這些錢還真是恬不知恥,竟然還想把錢拿回去?
如今他無權無勢,還不是時候。
君子報仇,十年不晚。
等以後,他一定會讓這些人知道,什麼叫做教訓。
眼看外麵的天色不早了,他還是得盡早回去,免得崔鶯鶯那個小妮子擔心。
雖然原身不是個東西,但是本著以夫為天的原則,崔鶯鶯到底還是忠貞的。
估摸著外麵應該沒什麼人了,李瑾年從山洞裏探出頭來看著四周。
太陽快要下山了,他必須得抓緊時間,才能在天黑之前到李大牛家。
隻是他還沒走出幾步,背後突然傳來一道聲音。
“抓住他,他在那裏!”
顯然,那夥人沒走遠。
李瑾年沒忍住在心裏罵了一句娘,隨後轉身看向那夥人。
總共五個人,都是精壯的漢子,其中一個就是之前段坤的黑皮跟班。
他看著幾人笑了笑,語氣裏帶著幾分懊惱。
“我與幾位素不相識,你們這是要做什麼?”
黑皮跟班看著他,忍不住啐了一口。
“素不相識?我呸!那天不就是你說要賣了你媳婦請兄弟們吃飯嗎?結果倒好,飯沒吃上,還惹了一身騷。”

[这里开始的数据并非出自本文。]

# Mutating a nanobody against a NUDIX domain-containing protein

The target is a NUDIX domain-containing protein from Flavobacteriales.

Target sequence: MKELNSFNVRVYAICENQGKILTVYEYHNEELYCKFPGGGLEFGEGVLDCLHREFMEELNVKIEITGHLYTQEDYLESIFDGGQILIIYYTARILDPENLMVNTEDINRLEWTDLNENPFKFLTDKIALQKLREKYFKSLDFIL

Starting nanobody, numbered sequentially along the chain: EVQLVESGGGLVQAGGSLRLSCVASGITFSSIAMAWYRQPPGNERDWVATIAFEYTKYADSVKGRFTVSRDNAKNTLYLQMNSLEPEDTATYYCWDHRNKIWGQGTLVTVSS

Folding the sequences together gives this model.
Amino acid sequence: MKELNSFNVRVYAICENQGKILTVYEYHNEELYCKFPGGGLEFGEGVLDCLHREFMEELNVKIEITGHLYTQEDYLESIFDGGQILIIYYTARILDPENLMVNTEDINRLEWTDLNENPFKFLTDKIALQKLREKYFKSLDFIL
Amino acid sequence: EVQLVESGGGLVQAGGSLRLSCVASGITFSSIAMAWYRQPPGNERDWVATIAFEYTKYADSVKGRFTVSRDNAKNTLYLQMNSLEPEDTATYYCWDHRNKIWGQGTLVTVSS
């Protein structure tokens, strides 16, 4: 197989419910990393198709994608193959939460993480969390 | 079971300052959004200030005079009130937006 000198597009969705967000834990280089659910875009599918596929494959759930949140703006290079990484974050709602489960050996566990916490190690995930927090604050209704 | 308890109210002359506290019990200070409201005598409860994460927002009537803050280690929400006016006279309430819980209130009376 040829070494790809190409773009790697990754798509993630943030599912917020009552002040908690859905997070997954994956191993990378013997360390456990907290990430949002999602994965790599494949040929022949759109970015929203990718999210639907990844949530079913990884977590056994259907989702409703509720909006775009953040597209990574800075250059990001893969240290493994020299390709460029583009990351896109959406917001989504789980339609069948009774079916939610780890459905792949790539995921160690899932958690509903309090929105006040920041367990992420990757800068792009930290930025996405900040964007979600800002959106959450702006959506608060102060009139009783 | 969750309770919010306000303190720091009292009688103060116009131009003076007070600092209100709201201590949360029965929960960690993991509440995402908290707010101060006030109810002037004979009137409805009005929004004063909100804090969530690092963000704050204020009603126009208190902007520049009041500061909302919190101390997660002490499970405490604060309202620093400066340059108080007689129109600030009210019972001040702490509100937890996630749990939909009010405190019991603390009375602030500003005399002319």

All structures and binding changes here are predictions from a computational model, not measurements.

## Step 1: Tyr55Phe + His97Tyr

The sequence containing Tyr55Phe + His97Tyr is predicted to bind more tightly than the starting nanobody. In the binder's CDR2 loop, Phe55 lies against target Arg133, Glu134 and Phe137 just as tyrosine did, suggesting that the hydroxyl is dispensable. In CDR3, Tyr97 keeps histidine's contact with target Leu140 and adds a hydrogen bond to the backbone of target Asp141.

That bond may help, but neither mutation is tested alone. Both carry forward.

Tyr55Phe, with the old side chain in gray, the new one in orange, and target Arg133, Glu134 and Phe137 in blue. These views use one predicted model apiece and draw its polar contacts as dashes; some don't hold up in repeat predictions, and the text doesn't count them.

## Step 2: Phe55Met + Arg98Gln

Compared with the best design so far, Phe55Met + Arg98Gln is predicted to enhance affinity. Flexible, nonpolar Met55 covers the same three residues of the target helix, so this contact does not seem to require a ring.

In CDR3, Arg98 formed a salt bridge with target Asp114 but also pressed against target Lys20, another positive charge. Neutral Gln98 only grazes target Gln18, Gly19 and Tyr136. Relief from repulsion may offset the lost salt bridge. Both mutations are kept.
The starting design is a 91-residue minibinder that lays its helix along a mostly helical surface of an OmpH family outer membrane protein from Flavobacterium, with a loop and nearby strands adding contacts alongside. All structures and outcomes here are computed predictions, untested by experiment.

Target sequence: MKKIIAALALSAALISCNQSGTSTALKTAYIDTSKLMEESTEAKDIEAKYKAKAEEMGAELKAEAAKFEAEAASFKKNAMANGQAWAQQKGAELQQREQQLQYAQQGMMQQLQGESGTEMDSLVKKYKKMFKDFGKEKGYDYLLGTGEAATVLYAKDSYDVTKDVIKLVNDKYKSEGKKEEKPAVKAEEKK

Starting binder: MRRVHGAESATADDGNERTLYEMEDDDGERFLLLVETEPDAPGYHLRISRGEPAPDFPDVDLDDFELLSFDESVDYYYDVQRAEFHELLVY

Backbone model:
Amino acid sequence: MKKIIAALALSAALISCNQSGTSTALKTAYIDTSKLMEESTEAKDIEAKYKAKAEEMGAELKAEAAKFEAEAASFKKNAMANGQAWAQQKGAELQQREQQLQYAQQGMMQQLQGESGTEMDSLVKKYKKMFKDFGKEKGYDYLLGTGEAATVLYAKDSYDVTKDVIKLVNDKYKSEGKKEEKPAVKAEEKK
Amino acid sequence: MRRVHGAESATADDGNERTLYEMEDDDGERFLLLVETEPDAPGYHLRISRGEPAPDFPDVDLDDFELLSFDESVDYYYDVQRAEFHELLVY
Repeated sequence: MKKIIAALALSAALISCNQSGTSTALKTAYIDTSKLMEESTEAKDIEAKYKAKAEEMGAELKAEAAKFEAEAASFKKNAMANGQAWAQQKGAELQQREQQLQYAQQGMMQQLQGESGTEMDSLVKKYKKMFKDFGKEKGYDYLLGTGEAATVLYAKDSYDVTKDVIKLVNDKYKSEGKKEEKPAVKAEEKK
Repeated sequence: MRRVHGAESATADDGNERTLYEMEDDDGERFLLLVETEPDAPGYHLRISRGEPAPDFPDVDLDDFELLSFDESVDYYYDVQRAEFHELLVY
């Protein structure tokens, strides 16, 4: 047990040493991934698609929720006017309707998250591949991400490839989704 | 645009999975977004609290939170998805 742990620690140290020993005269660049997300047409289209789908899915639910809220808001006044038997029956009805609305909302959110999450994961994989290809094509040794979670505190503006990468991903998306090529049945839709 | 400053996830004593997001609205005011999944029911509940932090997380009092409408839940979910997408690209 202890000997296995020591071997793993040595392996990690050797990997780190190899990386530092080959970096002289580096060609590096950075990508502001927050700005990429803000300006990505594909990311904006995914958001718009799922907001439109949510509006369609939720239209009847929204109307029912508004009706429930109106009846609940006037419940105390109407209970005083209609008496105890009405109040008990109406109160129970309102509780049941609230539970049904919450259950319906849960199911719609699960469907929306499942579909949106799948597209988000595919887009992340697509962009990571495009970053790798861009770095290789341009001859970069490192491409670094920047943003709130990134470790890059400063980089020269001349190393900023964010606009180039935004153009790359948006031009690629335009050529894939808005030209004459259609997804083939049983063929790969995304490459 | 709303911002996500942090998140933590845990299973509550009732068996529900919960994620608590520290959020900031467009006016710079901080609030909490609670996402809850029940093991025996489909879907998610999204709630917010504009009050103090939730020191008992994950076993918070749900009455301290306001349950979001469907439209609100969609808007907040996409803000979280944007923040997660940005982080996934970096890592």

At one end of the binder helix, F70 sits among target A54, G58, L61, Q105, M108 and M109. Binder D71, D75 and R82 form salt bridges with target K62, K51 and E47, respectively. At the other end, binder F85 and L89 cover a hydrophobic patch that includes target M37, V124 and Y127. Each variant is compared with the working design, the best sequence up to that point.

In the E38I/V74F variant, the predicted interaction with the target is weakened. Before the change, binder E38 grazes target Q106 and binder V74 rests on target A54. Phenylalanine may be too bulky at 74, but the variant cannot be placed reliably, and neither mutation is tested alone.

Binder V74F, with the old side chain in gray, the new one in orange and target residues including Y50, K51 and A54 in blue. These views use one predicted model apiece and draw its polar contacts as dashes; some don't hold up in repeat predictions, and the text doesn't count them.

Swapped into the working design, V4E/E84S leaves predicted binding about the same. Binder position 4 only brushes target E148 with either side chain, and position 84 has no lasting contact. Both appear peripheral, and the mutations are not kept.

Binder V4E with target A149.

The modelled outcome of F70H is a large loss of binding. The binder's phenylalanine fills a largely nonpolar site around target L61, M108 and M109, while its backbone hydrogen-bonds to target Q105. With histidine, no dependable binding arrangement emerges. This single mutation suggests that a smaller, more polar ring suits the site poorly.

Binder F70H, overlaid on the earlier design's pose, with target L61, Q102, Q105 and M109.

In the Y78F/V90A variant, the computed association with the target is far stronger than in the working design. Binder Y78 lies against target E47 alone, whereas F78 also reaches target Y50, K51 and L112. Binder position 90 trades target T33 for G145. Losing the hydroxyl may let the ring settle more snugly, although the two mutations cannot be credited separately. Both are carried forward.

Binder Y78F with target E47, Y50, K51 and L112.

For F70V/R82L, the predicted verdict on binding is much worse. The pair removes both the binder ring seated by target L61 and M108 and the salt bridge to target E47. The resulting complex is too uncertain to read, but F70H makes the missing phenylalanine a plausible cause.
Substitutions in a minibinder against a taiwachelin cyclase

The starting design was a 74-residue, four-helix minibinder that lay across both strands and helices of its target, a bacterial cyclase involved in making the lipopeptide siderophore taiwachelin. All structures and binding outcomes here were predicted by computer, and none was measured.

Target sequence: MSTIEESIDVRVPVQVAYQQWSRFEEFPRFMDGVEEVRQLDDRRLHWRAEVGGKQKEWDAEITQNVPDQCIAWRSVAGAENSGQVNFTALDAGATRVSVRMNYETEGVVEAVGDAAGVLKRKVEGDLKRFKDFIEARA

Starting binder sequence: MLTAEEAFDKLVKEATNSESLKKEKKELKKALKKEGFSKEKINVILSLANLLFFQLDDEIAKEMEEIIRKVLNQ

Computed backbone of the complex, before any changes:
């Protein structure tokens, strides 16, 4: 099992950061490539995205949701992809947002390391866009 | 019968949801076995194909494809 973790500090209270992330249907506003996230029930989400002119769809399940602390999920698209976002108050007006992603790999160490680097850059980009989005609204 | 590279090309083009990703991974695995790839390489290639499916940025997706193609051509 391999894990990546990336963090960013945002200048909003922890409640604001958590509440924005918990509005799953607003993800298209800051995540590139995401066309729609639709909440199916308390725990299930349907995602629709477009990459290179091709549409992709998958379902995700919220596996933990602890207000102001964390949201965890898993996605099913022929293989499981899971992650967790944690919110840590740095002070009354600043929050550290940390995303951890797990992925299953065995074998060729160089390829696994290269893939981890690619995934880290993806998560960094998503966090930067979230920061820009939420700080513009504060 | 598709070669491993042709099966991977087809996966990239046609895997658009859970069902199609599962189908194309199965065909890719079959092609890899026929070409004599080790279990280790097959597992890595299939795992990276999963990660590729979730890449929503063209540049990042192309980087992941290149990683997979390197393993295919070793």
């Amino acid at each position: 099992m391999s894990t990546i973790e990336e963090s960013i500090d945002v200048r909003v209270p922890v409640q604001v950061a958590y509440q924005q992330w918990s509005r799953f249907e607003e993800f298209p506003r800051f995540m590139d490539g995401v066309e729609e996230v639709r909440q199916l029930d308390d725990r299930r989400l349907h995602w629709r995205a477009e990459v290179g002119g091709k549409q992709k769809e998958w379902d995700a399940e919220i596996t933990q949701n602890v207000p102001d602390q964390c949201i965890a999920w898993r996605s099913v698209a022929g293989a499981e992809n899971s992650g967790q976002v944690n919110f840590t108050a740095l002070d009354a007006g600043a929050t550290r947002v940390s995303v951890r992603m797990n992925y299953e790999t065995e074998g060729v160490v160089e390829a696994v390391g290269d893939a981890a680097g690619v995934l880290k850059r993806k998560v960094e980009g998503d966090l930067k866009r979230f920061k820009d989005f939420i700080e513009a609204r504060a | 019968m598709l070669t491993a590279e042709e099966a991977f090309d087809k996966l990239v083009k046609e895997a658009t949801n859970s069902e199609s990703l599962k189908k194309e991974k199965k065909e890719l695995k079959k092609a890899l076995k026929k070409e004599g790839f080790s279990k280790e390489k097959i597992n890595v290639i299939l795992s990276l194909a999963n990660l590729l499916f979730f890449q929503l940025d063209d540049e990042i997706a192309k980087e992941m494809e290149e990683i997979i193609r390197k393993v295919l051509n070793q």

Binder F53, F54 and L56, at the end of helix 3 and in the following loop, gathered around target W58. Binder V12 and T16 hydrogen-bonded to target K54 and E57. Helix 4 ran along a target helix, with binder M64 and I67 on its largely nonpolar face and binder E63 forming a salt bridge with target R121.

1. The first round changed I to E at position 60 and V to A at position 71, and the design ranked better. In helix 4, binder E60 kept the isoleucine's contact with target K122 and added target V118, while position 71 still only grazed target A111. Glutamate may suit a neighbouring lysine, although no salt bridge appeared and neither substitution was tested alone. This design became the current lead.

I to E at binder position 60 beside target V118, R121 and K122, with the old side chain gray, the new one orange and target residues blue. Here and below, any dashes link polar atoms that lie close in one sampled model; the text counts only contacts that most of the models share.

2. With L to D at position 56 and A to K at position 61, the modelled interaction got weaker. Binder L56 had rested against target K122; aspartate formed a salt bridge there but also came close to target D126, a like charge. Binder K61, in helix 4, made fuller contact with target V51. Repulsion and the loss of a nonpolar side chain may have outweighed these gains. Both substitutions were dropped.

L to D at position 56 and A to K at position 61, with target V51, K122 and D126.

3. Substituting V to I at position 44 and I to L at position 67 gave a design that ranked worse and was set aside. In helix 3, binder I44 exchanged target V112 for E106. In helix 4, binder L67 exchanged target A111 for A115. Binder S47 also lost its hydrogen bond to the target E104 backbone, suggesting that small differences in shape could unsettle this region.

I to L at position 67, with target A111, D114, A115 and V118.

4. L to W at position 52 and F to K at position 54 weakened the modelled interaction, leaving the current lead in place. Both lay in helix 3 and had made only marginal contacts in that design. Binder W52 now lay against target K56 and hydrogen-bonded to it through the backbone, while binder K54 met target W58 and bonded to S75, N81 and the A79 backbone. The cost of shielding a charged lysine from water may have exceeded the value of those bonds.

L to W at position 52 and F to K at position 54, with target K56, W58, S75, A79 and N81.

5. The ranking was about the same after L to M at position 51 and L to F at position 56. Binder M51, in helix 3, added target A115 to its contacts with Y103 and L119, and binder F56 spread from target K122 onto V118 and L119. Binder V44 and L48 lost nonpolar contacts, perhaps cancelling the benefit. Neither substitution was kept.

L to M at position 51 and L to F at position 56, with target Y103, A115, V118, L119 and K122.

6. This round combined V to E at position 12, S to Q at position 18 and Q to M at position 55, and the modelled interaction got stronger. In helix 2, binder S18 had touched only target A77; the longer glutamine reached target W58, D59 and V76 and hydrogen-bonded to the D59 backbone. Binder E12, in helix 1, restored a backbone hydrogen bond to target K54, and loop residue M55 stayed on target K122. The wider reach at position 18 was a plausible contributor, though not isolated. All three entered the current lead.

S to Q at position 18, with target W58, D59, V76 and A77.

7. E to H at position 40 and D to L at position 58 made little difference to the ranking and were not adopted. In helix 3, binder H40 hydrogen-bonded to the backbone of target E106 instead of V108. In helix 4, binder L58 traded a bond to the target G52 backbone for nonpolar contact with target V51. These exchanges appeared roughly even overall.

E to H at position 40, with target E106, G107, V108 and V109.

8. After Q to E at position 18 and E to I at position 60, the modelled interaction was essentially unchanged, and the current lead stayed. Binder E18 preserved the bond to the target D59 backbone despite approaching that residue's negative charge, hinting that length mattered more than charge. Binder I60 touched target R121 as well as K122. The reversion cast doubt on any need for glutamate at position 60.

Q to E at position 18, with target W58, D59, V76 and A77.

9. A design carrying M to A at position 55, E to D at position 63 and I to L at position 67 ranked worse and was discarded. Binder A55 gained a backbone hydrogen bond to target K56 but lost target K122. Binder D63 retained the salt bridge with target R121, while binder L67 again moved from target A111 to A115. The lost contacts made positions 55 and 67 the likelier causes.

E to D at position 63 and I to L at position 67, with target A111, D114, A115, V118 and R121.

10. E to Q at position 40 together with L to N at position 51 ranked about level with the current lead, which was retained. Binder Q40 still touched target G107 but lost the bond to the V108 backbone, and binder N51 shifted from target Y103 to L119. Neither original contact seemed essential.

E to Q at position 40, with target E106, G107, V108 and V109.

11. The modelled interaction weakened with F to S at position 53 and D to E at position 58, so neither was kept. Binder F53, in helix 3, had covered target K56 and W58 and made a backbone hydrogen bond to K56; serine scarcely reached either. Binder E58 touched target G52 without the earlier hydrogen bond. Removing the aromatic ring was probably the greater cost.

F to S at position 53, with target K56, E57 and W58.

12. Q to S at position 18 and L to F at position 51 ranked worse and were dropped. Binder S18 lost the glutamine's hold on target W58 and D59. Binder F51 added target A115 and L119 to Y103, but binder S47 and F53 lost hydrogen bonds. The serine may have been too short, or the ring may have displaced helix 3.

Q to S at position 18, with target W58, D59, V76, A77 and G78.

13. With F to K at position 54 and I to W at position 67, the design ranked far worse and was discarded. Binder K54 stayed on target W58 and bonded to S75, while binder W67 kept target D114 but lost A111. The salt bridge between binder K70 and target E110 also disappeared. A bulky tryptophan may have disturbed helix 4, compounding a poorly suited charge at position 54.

“正好今天把你身上所有的錢都拿出來,請兄弟們吃一頓好的。”
這黑皮顯然是得了段坤的指示,要將李瑾年身上的錢搜刮幹淨。
可李瑾年也不是傻的,看著他冷冷一笑。
“是嗎?那就要看你們有沒有這個本事了!”
雖然段坤幾人沒少跟著他走這些路,可真要說起對路的熟悉程度,這些人可遠遠比不上原主。
如果他記得沒錯的話,前麵不遠處可有一片沼澤地。
雖然沒有死過人,但是也能讓人進去了之後出不來。
到時候,幾人要餓上一兩天也是在所難免了。
就在他打定主意要將人引過去的時候,不遠處突然傳來了一道熟悉的聲音。
“你們在做什麼?”
李瑾年心裏歎了一口氣。
這姑娘,咋又追出來了?
這個點,怕是快要關城門了。
如今自己家裏被燒了,他還不知道怎麼安置她呢?
隻見葉溫柔背著小包袱,手裏握著一把長臉,一身紅色勁裝隨著風聲獵獵作響。
她冷眼看著圍著李瑾年的幾人,語氣冷到了極致。
“不想死的,就趕緊滾!”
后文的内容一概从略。